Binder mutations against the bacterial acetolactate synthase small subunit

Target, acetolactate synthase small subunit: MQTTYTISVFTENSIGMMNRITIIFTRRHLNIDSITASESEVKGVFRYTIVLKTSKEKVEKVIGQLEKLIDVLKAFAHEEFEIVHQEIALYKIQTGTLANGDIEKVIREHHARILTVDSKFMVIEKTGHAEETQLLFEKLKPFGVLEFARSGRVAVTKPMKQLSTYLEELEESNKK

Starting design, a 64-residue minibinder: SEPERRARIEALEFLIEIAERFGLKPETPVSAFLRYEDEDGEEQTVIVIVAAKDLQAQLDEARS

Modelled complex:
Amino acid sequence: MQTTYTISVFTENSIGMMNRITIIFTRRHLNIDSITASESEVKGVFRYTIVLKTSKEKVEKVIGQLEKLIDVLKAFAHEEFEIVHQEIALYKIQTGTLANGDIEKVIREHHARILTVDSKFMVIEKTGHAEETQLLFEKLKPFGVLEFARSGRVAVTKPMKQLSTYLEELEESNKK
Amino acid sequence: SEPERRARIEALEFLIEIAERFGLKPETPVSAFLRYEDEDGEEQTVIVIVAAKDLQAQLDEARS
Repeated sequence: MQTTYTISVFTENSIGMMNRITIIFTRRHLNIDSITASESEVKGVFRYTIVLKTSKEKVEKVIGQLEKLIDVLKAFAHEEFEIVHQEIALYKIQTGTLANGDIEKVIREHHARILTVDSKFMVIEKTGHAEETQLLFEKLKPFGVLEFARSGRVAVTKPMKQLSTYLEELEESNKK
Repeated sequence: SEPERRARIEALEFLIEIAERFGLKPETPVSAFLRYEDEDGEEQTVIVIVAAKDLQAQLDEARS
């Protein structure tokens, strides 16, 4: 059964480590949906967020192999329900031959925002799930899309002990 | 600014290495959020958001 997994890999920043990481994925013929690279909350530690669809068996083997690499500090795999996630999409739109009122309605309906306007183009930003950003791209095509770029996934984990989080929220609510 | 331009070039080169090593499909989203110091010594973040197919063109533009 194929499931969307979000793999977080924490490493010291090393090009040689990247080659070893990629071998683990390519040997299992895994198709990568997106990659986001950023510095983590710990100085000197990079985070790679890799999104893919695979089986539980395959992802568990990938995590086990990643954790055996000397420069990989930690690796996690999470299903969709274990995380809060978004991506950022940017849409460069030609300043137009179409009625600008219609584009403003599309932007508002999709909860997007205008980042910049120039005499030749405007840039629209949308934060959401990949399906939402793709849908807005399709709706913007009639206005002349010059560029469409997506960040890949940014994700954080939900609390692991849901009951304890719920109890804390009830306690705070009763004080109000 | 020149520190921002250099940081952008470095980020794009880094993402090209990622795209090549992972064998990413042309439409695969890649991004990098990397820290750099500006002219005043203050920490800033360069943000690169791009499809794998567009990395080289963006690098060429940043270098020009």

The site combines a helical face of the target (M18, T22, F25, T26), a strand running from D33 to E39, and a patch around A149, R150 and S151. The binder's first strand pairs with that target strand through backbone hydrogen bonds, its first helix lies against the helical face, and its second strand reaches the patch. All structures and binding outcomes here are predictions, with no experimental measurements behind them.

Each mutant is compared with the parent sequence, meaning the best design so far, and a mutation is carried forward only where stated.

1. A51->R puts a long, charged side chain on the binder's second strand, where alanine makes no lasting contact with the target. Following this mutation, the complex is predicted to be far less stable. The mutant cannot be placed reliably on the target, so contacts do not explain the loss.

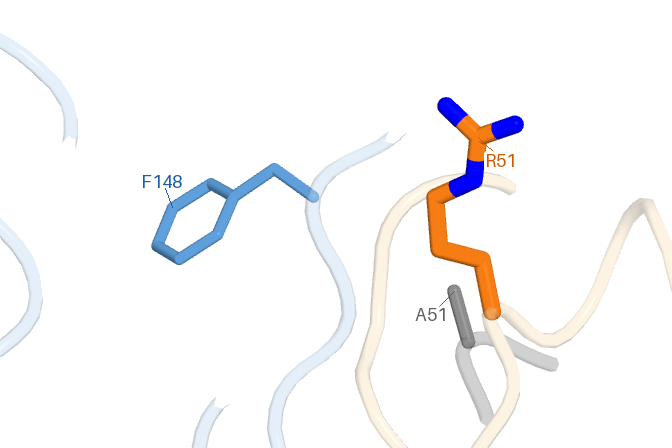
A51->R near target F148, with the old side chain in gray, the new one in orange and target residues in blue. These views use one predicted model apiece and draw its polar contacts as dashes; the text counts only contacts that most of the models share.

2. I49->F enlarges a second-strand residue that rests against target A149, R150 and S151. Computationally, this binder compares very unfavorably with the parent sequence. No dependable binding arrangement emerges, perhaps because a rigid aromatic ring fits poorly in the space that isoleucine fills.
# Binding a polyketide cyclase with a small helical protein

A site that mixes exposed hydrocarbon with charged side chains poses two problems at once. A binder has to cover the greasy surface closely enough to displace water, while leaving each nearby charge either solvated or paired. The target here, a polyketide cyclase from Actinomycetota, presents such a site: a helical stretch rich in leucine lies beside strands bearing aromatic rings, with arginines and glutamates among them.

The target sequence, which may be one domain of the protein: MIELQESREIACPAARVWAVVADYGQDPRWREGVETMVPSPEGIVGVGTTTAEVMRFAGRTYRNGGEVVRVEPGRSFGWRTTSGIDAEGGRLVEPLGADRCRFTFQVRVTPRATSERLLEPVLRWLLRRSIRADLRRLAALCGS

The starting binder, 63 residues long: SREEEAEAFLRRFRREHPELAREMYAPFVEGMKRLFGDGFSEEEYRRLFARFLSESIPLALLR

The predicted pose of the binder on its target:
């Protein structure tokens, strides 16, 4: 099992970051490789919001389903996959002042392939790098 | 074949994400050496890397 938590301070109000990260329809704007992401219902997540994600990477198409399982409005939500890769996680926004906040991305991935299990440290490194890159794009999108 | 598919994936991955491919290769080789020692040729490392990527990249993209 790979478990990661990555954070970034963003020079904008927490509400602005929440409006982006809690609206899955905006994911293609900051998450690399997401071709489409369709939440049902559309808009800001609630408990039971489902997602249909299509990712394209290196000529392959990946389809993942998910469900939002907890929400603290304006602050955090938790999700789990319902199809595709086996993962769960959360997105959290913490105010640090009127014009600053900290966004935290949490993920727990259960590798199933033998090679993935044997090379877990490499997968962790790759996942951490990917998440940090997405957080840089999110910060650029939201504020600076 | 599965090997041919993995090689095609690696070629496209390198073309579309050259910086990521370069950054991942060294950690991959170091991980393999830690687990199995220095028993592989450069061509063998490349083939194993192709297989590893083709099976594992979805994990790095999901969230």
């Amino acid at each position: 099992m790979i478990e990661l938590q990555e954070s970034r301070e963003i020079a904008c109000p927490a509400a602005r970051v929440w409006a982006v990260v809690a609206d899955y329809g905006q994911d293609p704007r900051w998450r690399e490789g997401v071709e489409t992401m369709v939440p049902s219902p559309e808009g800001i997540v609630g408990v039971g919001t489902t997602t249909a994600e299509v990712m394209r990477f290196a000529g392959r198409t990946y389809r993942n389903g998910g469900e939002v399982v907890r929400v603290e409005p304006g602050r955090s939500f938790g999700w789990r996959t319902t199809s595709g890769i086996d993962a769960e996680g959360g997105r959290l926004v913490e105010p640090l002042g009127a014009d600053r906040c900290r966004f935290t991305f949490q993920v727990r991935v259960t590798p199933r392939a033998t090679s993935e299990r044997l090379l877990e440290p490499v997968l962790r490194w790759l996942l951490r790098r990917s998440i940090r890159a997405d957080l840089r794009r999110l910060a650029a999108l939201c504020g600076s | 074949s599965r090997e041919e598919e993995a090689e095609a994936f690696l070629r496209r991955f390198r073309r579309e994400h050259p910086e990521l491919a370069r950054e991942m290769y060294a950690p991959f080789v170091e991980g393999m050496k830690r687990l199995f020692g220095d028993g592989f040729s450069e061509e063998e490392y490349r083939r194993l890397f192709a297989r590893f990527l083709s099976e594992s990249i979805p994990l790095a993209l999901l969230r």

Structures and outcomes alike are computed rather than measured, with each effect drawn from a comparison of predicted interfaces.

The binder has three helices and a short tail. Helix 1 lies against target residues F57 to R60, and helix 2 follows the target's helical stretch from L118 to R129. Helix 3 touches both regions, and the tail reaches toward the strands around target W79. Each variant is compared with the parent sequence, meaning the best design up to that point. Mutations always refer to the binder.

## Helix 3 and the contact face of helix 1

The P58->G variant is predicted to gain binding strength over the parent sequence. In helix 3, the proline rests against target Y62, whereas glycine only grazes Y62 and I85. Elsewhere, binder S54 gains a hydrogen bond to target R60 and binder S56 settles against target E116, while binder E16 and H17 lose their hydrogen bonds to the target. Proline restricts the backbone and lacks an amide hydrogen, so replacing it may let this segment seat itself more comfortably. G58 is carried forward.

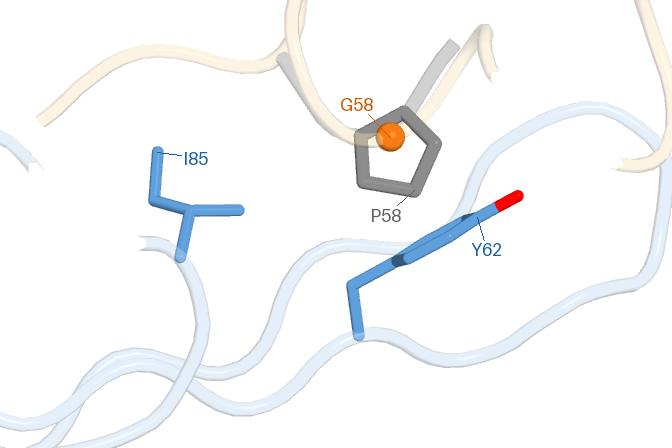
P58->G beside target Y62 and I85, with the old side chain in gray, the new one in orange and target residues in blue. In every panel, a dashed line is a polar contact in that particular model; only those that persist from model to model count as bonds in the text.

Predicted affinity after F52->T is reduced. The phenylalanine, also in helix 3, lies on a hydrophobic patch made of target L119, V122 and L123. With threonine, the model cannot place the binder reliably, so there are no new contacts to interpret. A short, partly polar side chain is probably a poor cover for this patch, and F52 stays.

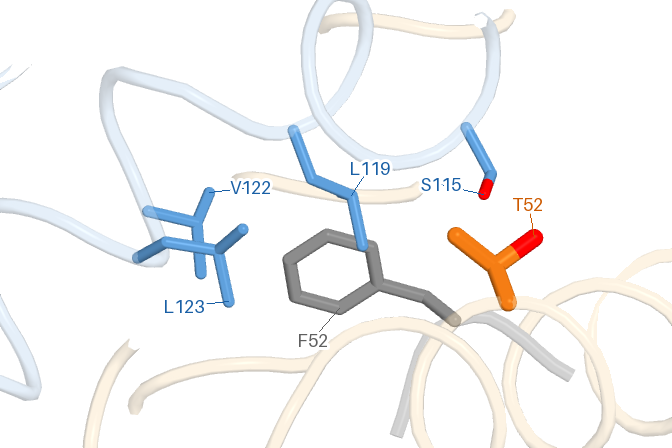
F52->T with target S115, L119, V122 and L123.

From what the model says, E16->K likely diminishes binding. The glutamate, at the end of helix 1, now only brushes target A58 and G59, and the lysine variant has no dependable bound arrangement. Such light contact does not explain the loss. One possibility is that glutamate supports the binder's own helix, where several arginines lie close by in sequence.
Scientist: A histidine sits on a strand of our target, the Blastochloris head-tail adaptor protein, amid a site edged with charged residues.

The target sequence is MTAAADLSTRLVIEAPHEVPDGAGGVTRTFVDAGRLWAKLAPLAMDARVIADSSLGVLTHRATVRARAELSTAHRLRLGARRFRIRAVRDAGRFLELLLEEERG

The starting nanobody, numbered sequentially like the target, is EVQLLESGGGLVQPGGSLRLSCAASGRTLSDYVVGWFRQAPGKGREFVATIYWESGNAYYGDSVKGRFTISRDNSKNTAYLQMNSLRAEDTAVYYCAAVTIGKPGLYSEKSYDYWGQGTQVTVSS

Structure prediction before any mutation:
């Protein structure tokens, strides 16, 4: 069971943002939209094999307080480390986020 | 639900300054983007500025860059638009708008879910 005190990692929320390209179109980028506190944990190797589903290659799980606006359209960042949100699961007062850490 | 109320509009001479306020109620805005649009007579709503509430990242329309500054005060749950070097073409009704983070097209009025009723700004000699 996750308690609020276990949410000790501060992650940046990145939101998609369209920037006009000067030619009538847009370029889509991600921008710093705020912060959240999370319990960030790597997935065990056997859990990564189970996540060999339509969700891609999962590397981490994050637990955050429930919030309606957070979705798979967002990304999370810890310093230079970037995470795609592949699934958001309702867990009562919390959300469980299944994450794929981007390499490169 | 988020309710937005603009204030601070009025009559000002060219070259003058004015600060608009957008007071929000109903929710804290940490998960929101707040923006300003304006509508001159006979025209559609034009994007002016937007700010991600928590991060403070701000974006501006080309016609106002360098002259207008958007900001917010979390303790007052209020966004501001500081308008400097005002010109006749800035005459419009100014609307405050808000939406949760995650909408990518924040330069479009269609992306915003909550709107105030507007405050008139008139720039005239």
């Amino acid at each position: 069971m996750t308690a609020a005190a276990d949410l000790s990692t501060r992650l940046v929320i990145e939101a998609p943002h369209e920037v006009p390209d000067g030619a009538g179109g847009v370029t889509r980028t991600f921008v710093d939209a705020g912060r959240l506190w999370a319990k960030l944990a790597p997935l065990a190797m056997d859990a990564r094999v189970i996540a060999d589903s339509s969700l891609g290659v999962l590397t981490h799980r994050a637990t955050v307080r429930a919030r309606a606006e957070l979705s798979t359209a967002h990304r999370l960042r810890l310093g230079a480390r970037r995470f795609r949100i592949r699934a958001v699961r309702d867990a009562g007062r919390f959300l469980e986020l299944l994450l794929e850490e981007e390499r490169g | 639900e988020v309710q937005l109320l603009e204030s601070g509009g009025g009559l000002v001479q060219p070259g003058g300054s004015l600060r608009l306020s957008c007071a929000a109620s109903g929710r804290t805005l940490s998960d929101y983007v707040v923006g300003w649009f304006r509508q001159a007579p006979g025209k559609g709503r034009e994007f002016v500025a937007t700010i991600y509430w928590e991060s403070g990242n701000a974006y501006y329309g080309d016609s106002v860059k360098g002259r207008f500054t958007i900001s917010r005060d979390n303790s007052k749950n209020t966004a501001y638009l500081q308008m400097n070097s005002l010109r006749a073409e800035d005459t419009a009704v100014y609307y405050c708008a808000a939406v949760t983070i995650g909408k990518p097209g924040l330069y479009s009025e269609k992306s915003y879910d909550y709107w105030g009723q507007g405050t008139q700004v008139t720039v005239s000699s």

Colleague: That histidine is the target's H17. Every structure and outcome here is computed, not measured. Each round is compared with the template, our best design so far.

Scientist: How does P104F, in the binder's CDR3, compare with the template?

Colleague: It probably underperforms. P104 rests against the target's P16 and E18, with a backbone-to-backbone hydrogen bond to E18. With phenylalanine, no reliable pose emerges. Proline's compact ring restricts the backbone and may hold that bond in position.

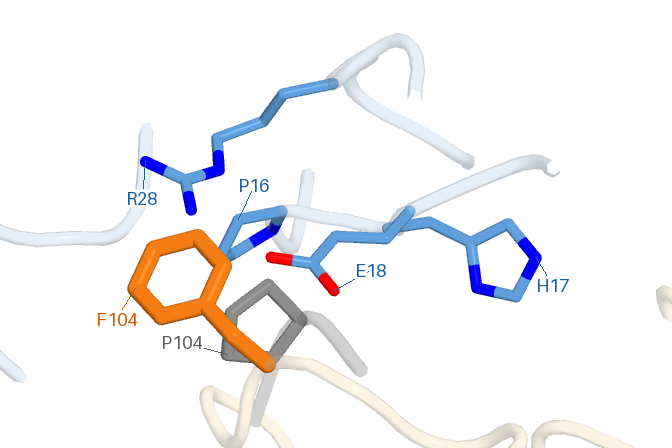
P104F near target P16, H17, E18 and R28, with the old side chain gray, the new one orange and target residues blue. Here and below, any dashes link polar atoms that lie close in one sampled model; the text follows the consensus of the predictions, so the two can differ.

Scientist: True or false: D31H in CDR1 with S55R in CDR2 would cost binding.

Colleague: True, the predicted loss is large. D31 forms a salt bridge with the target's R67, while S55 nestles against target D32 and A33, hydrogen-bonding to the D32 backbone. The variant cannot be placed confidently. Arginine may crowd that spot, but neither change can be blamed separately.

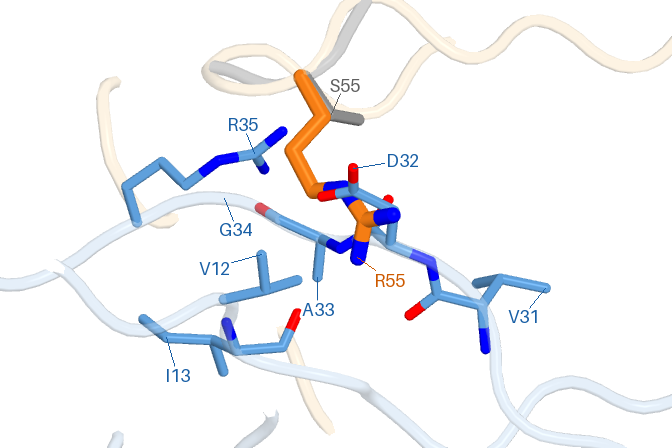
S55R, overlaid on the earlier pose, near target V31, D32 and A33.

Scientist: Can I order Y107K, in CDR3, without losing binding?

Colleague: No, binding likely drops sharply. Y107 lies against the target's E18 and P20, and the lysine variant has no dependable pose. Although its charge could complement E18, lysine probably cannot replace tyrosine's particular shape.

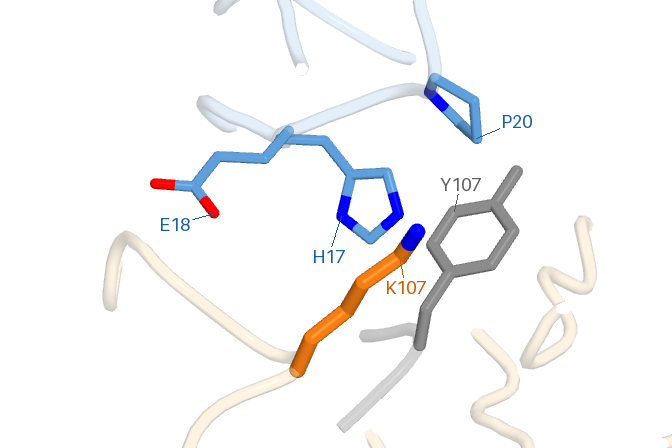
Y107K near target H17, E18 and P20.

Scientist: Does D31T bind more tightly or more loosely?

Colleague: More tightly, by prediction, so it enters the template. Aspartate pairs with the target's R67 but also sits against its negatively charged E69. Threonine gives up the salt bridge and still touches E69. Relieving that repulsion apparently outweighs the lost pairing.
***
- Work instruction:
Repeat exactly the lines above from the one with "The starting binder, 63" up to and including the one with "16, 4: 099992970051490789919001389903996959002042392939790098". No other line belongs in the reply.

- Response area:
The starting binder, 63 residues long: SREEEAEAFLRRFRREHPELAREMYAPFVEGMKRLFGDGFSEEEYRRLFARFLSESIPLALLR

The predicted pose of the binder on its target:
């Protein structure tokens, strides 16, 4: 099992970051490789919001389903996959002042392939790098 | 074949994400050496890397 938590301070109000990260329809704007992401219902997540994600990477198409399982409005939500890769996680926004906040991305991935299990440290490194890159794009999108 | 598919994936991955491919290769080789020692040729490392990527990249993209 790979478990990661990555954070970034963003020079904008927490509400602005929440409006982006809690609206899955905006994911293609900051998450690399997401071709489409369709939440049902559309808009800001609630408990039971489902997602249909299509990712394209290196000529392959990946389809993942998910469900939002907890929400603290304006602050955090938790999700789990319902199809595709086996993962769960959360997105959290913490105010640090009127014009600053900290966004935290949490993920727990259960590798199933033998090679993935044997090379877990490499997968962790790759996942951490990917998440940090997405957080840089999110910060650029939201504020600076 | 599965090997041919993995090689095609690696070629496209390198073309579309050259910086990521370069950054991942060294950690991959170091991980393999830690687990199995220095028993592989450069061509063998490349083939194993192709297989590893083709099976594992979805994990790095999901969230």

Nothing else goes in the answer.